What needs to be done :: Could you restate all of the records exactly, leaving out the pictures?

Records from a collection ::
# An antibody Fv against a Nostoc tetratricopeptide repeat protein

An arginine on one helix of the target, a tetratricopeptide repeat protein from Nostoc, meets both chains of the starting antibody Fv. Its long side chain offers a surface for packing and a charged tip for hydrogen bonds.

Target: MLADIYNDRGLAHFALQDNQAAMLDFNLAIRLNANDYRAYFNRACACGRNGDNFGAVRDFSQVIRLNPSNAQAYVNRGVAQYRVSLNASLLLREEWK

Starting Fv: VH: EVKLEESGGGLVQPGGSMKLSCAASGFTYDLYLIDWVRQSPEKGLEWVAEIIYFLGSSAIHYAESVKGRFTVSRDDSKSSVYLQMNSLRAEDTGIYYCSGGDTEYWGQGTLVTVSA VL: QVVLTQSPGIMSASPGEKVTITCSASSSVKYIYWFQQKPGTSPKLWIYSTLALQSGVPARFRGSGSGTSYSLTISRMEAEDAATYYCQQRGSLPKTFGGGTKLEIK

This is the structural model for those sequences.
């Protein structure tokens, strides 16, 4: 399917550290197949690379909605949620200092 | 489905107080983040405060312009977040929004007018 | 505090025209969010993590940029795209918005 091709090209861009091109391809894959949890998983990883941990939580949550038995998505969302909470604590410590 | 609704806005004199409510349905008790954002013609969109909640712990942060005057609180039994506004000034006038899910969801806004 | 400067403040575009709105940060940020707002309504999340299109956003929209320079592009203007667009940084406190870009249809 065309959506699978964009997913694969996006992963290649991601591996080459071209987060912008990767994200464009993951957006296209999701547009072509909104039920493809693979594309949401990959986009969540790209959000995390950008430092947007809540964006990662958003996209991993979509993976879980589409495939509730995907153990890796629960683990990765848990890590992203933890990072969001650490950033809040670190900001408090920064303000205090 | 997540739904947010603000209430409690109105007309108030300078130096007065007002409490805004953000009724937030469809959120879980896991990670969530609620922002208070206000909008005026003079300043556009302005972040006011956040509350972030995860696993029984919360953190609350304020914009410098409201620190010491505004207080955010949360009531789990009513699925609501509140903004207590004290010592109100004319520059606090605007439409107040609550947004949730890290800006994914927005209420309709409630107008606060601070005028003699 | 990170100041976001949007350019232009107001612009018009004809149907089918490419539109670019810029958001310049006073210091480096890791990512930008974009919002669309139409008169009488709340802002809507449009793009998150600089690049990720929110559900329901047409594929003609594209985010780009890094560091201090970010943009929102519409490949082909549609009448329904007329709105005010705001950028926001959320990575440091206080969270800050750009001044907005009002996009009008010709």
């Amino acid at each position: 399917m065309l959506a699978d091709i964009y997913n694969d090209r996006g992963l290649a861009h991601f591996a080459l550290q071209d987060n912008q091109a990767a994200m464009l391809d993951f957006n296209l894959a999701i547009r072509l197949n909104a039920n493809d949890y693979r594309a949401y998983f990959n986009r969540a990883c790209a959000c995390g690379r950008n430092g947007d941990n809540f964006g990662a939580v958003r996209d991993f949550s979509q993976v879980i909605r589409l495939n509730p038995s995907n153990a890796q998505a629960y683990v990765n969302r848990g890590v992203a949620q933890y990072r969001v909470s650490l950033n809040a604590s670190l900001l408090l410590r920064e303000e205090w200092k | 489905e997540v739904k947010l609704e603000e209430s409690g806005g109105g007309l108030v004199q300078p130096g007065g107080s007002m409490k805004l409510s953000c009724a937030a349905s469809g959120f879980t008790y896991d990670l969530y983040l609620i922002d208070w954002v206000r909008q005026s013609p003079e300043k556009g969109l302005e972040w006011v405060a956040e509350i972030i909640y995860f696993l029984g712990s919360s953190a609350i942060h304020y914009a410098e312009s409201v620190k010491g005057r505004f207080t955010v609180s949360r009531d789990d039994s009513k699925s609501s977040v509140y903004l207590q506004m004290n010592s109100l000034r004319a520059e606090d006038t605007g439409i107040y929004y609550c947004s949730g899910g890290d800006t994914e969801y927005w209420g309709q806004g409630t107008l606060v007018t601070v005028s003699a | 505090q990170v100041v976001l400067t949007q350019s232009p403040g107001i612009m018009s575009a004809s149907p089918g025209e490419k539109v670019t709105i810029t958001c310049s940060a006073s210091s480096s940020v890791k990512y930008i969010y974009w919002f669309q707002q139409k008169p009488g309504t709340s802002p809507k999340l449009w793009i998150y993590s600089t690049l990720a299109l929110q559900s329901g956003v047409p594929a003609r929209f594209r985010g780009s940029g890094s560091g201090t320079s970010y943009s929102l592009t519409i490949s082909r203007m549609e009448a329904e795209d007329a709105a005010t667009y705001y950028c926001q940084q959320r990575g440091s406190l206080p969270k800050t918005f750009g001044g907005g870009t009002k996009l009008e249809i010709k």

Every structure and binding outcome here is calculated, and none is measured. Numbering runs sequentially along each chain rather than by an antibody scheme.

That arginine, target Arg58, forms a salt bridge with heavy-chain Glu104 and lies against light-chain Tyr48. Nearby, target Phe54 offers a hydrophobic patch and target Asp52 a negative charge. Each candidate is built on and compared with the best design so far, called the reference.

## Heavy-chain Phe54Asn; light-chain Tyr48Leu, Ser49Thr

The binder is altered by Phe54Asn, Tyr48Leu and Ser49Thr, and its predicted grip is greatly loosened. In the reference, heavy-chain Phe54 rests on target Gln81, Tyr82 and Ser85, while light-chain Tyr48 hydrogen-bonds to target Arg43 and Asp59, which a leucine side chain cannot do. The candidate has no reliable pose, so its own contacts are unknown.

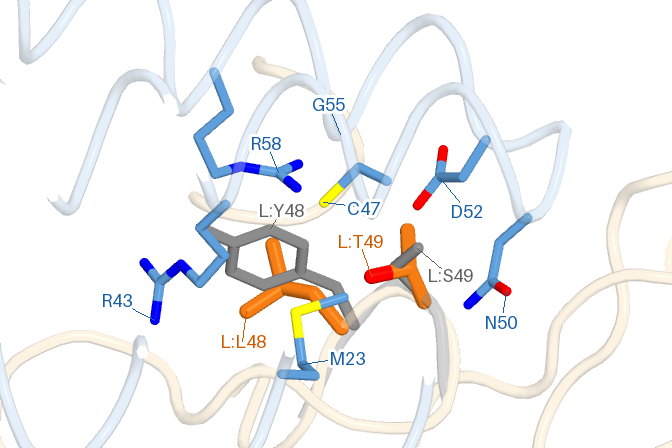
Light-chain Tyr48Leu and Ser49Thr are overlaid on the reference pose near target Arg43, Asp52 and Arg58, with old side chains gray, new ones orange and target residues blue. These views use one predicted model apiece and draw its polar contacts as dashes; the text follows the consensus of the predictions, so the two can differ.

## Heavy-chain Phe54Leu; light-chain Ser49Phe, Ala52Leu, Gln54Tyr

Answer box ::
# An antibody Fv against a Nostoc tetratricopeptide repeat protein

An arginine on one helix of the target, a tetratricopeptide repeat protein from Nostoc, meets both chains of the starting antibody Fv. Its long side chain offers a surface for packing and a charged tip for hydrogen bonds.

Target: MLADIYNDRGLAHFALQDNQAAMLDFNLAIRLNANDYRAYFNRACACGRNGDNFGAVRDFSQVIRLNPSNAQAYVNRGVAQYRVSLNASLLLREEWK

Starting Fv: VH: EVKLEESGGGLVQPGGSMKLSCAASGFTYDLYLIDWVRQSPEKGLEWVAEIIYFLGSSAIHYAESVKGRFTVSRDDSKSSVYLQMNSLRAEDTGIYYCSGGDTEYWGQGTLVTVSA VL: QVVLTQSPGIMSASPGEKVTITCSASSSVKYIYWFQQKPGTSPKLWIYSTLALQSGVPARFRGSGSGTSYSLTISRMEAEDAATYYCQQRGSLPKTFGGGTKLEIK

This is the structural model for those sequences.
């Protein structure tokens, strides 16, 4: 399917550290197949690379909605949620200092 | 489905107080983040405060312009977040929004007018 | 505090025209969010993590940029795209918005 091709090209861009091109391809894959949890998983990883941990939580949550038995998505969302909470604590410590 | 609704806005004199409510349905008790954002013609969109909640712990942060005057609180039994506004000034006038899910969801806004 | 400067403040575009709105940060940020707002309504999340299109956003929209320079592009203007667009940084406190870009249809 065309959506699978964009997913694969996006992963290649991601591996080459071209987060912008990767994200464009993951957006296209999701547009072509909104039920493809693979594309949401990959986009969540790209959000995390950008430092947007809540964006990662958003996209991993979509993976879980589409495939509730995907153990890796629960683990990765848990890590992203933890990072969001650490950033809040670190900001408090920064303000205090 | 997540739904947010603000209430409690109105007309108030300078130096007065007002409490805004953000009724937030469809959120879980896991990670969530609620922002208070206000909008005026003079300043556009302005972040006011956040509350972030995860696993029984919360953190609350304020914009410098409201620190010491505004207080955010949360009531789990009513699925609501509140903004207590004290010592109100004319520059606090605007439409107040609550947004949730890290800006994914927005209420309709409630107008606060601070005028003699 | 990170100041976001949007350019232009107001612009018009004809149907089918490419539109670019810029958001310049006073210091480096890791990512930008974009919002669309139409008169009488709340802002809507449009793009998150600089690049990720929110559900329901047409594929003609594209985010780009890094560091201090970010943009929102519409490949082909549609009448329904007329709105005010705001950028926001959320990575440091206080969270800050750009001044907005009002996009009008010709």
């Amino acid at each position: 399917m065309l959506a699978d091709i964009y997913n694969d090209r996006g992963l290649a861009h991601f591996a080459l550290q071209d987060n912008q091109a990767a994200m464009l391809d993951f957006n296209l894959a999701i547009r072509l197949n909104a039920n493809d949890y693979r594309a949401y998983f990959n986009r969540a990883c790209a959000c995390g690379r950008n430092g947007d941990n809540f964006g990662a939580v958003r996209d991993f949550s979509q993976v879980i909605r589409l495939n509730p038995s995907n153990a890796q998505a629960y683990v990765n969302r848990g890590v992203a949620q933890y990072r969001v909470s650490l950033n809040a604590s670190l900001l408090l410590r920064e303000e205090w200092k | 489905e997540v739904k947010l609704e603000e209430s409690g806005g109105g007309l108030v004199q300078p130096g007065g107080s007002m409490k805004l409510s953000c009724a937030a349905s469809g959120f879980t008790y896991d990670l969530y983040l609620i922002d208070w954002v206000r909008q005026s013609p003079e300043k556009g969109l302005e972040w006011v405060a956040e509350i972030i909640y995860f696993l029984g712990s919360s953190a609350i942060h304020y914009a410098e312009s409201v620190k010491g005057r505004f207080t955010v609180s949360r009531d789990d039994s009513k699925s609501s977040v509140y903004l207590q506004m004290n010592s109100l000034r004319a520059e606090d006038t605007g439409i107040y929004y609550c947004s949730g899910g890290d800006t994914e969801y927005w209420g309709q806004g409630t107008l606060v007018t601070v005028s003699a | 505090q990170v100041v976001l400067t949007q350019s232009p403040g107001i612009m018009s575009a004809s149907p089918g025209e490419k539109v670019t709105i810029t958001c310049s940060a006073s210091s480096s940020v890791k990512y930008i969010y974009w919002f669309q707002q139409k008169p009488g309504t709340s802002p809507k999340l449009w793009i998150y993590s600089t690049l990720a299109l929110q559900s329901g956003v047409p594929a003609r929209f594209r985010g780009s940029g890094s560091g201090t320079s970010y943009s929102l592009t519409i490949s082909r203007m549609e009448a329904e795209d007329a709105a005010t667009y705001y950028c926001q940084q959320r990575g440091s406190l206080p969270k800050t918005f750009g001044g907005g870009t009002k996009l009008e249809i010709k």

Every structure and binding outcome here is calculated, and none is measured. Numbering runs sequentially along each chain rather than by an antibody scheme.

That arginine, target Arg58, forms a salt bridge with heavy-chain Glu104 and lies against light-chain Tyr48. Nearby, target Phe54 offers a hydrophobic patch and target Asp52 a negative charge. Each candidate is built on and compared with the best design so far, called the reference.

## Heavy-chain Phe54Asn; light-chain Tyr48Leu, Ser49Thr

The binder is altered by Phe54Asn, Tyr48Leu and Ser49Thr, and its predicted grip is greatly loosened. In the reference, heavy-chain Phe54 rests on target Gln81, Tyr82 and Ser85, while light-chain Tyr48 hydrogen-bonds to target Arg43 and Asp59, which a leucine side chain cannot do. The candidate has no reliable pose, so its own contacts are unknown.

Light-chain Tyr48Leu and Ser49Thr are overlaid on the reference pose near target Arg43, Asp52 and Arg58, with old side chains gray, new ones orange and target residues blue. These views use one predicted model apiece and draw its polar contacts as dashes; the text follows the consensus of the predictions, so the two can differ.

## Heavy-chain Phe54Leu; light-chain Ser49Phe, Ala52Leu, Gln54Tyr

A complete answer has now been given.